Kan ik nog steeds een hint voor een broadcast-joinstrategie gebruiken als AQE is ingeschakeld?
Ja. Een statisch geplande broadcast-join is meestal beter presterend dan een door AQE dynamisch geplande join, omdat AQE mogelijk pas overschakelt naar broadcast-join nadat voor beide zijden van de join een shuffle is uitgevoerd, tegen die tijd de werkelijke grootte van de relaties bekend zijn. Het gebruik van een broadcast-hint kan dus nog steeds een goede keuze zijn als u uw query goed kent. AQE respecteert queryhints op dezelfde manier als statische optimalisatie, maar kan dynamische optimalisaties toepassen die niet worden beïnvloed door de hints.
Wat is het verschil tussen skew join-hint en AQE scheve join- optimalisatie? Welke moet ik gebruiken?
Het wordt aanbevolen om te vertrouwen op AQE scheefheidsdeelnameverwerking in plaats van de scheefheidshint te gebruiken, omdat AQE-scheefheidsdeelname volledig automatisch is en in het algemeen beter presteert dan de hint-tegenhanger.
Waarom heeft AQE niet automatisch mijn join-volgorde aangepast?
Dynamische joins opnieuw ordenen maakt geen deel uit van AQE.
Waarom heeft AQE mijn gegevens scheeftrekken niet gedetecteerd?

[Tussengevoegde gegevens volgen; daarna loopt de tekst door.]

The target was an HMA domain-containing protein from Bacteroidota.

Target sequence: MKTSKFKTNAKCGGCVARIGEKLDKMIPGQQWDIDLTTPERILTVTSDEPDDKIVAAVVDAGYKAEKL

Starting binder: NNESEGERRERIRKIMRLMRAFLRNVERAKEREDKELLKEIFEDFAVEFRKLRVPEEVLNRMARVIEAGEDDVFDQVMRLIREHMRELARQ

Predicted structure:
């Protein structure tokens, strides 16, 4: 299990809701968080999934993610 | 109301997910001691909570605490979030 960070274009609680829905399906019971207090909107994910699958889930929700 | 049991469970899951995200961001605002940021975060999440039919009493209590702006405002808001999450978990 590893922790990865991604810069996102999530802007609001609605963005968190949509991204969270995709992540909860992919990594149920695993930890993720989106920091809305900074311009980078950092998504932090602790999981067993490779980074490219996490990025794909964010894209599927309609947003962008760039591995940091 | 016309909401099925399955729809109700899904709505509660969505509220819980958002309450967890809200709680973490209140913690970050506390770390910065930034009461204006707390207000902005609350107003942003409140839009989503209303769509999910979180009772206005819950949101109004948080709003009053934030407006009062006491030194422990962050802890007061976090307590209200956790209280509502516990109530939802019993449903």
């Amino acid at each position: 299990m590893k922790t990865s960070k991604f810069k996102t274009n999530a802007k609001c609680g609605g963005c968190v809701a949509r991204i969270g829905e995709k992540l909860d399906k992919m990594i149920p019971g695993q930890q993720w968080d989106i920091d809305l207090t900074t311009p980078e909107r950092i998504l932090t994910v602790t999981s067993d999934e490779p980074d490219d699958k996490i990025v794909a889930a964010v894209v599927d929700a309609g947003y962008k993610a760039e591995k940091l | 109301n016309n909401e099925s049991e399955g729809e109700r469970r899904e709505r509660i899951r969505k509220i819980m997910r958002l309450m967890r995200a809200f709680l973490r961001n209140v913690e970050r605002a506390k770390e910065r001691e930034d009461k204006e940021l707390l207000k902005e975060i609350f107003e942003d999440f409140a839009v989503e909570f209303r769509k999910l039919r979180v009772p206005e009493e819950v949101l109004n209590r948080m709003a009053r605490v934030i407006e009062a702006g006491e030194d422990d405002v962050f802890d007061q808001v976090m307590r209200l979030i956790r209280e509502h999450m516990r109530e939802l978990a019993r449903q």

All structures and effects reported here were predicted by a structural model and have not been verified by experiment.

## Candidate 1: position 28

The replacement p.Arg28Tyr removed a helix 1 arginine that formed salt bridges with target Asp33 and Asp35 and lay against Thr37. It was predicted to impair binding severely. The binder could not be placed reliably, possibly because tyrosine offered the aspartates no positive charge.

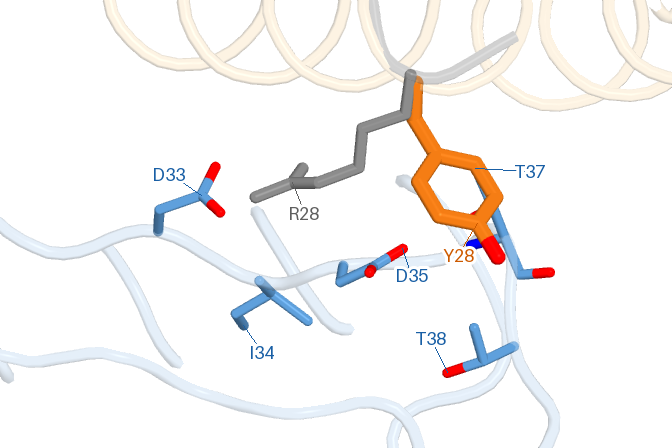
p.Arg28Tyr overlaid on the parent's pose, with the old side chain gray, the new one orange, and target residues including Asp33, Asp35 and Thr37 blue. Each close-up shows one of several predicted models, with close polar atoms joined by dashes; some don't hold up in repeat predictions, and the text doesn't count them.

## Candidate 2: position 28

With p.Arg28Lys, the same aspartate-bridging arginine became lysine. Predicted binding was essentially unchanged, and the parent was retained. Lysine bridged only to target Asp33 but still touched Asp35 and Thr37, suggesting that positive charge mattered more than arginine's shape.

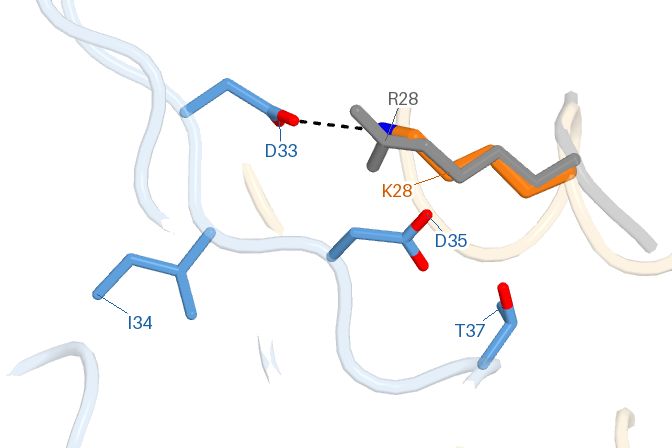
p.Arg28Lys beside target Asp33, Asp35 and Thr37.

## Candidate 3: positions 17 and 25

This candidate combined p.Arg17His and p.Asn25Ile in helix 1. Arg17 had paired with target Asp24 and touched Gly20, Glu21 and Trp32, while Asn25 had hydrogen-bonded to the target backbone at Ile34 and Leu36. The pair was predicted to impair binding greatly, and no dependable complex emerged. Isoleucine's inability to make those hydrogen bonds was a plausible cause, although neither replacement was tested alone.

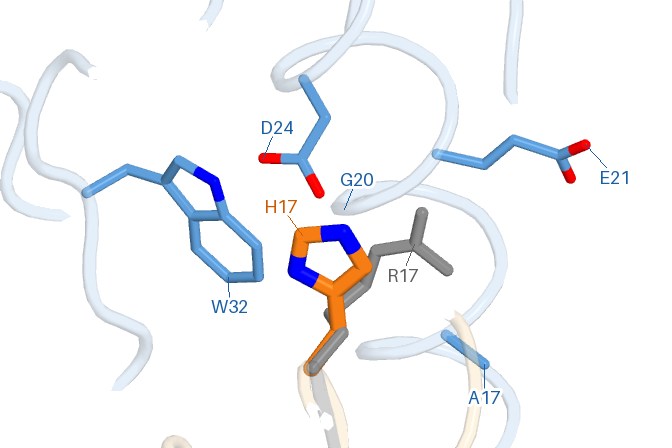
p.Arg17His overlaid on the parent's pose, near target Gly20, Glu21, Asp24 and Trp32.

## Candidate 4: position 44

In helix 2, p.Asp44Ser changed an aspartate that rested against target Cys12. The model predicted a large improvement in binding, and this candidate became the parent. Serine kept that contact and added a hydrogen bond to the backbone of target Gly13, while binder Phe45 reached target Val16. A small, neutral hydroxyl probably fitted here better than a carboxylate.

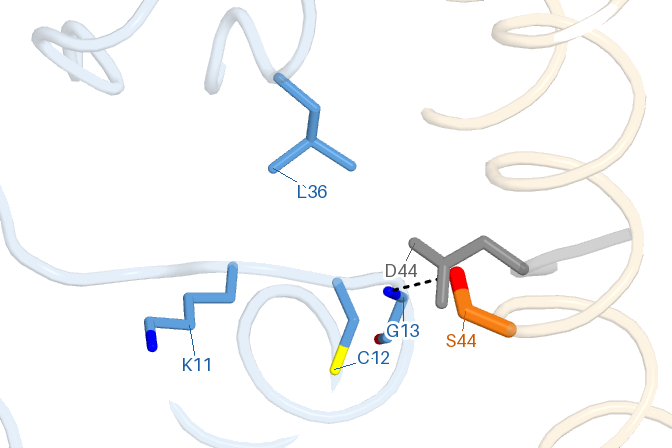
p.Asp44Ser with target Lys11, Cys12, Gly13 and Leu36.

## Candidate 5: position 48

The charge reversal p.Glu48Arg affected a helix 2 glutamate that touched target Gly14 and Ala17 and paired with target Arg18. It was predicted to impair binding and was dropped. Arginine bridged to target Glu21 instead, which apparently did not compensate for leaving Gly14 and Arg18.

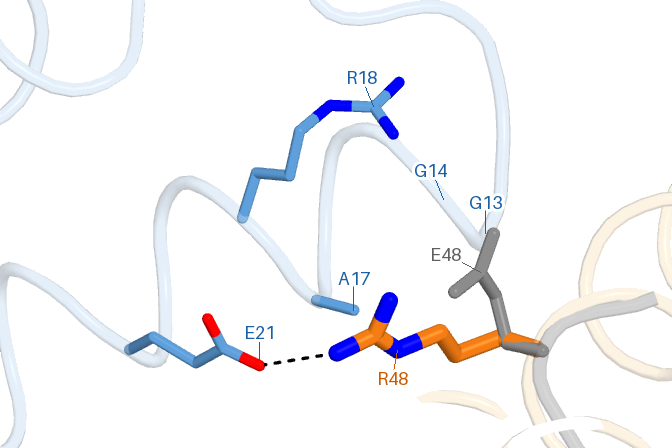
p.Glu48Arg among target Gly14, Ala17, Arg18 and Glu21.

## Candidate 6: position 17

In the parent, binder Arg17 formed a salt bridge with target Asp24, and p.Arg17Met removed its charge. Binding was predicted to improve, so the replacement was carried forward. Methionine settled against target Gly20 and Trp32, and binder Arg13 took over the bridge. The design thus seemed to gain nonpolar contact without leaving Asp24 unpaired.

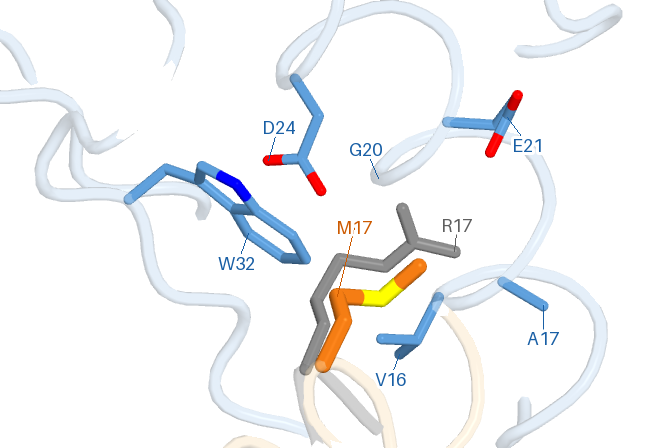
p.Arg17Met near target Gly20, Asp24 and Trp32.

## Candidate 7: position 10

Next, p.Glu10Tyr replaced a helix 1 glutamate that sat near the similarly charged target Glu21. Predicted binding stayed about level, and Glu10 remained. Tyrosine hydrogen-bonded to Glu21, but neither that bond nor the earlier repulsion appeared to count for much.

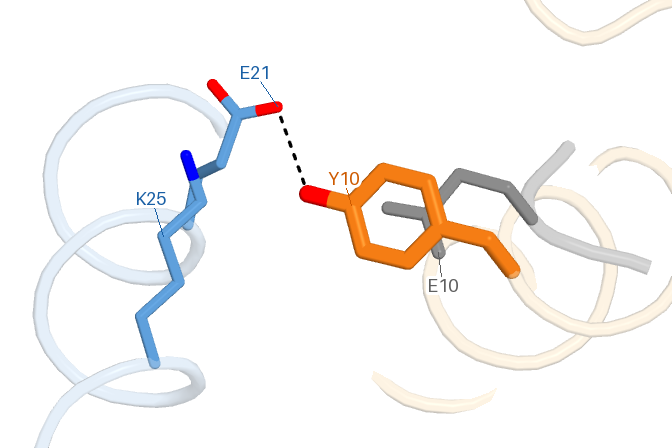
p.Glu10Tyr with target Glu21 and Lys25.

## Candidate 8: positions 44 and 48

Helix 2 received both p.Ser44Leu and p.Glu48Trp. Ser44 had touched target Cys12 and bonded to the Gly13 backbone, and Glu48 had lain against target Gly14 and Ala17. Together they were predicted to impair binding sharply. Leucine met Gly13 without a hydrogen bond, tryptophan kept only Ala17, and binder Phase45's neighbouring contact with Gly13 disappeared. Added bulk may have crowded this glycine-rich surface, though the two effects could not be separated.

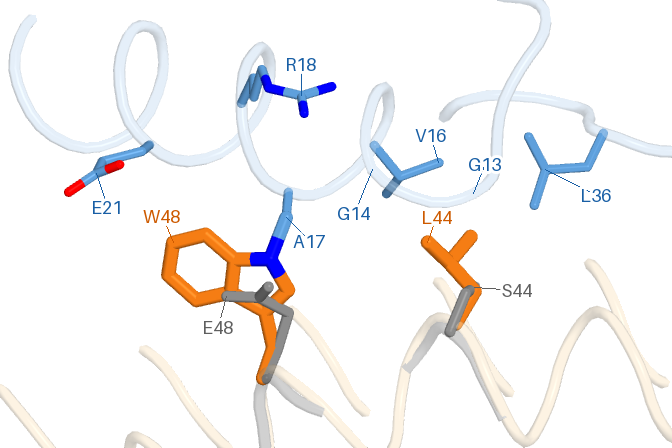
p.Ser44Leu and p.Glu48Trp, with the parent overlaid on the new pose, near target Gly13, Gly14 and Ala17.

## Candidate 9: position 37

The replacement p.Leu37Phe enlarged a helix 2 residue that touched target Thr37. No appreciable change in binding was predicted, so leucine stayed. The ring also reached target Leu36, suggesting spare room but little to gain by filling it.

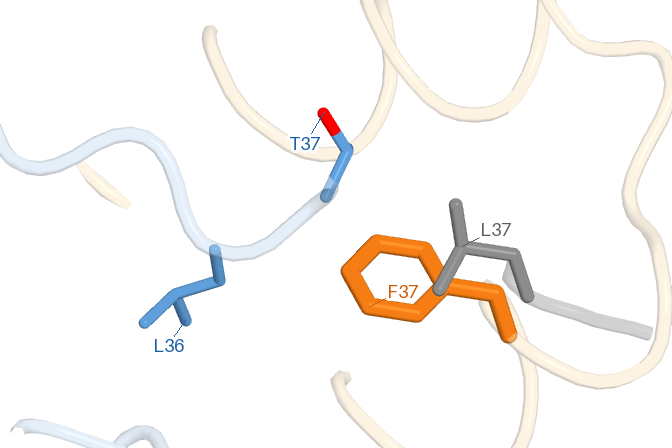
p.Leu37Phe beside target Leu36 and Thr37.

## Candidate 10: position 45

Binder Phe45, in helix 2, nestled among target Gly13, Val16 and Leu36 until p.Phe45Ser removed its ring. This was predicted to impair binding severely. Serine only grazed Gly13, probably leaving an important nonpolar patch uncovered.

Er zijn twee groottevoorwaarden waaraan moet worden voldaan voor AQE om een partitie te detecteren als een scheve partitie:
- De partitiegrootte is groter dan de
spark.sql.adaptive.skewJoin.skewedPartitionThresholdInBytes
(standaard 256 MB) - De partitiegrootte is groter dan de mediaangrootte van alle partities en de scheve partitiefactor
spark.sql.adaptive.skewJoin.skewedPartitionFactor
(standaard 5)
Bovendien is de ondersteuning voor de optimalisatie van scheeftrekking beperkt voor bepaalde jointypen, bijvoorbeeld in LEFT OUTER JOIN
kan alleen scheeftrekking aan de linkerkant worden geoptimaliseerd.
Nalatenschap
De term Adaptieve uitvoering bestaat sinds Spark 1.6, maar de nieuwe AQE in Spark 3.0 is fundamenteel anders. Wat functionaliteit betreft, voert Spark 1.6 alleen de 'dynamisch samenvoegen van partities' uit. Wat de technische architectuur betreft, is de nieuwe AQE een framework van dynamische planning en herplanning van query's op basis van runtimestatistieken, die ondersteuning biedt voor diverse optimalisaties, zoals de optimalisaties die we in dit artikel hebben beschreven en kunnen worden uitgebreid om meer mogelijke optimalisaties mogelijk te maken.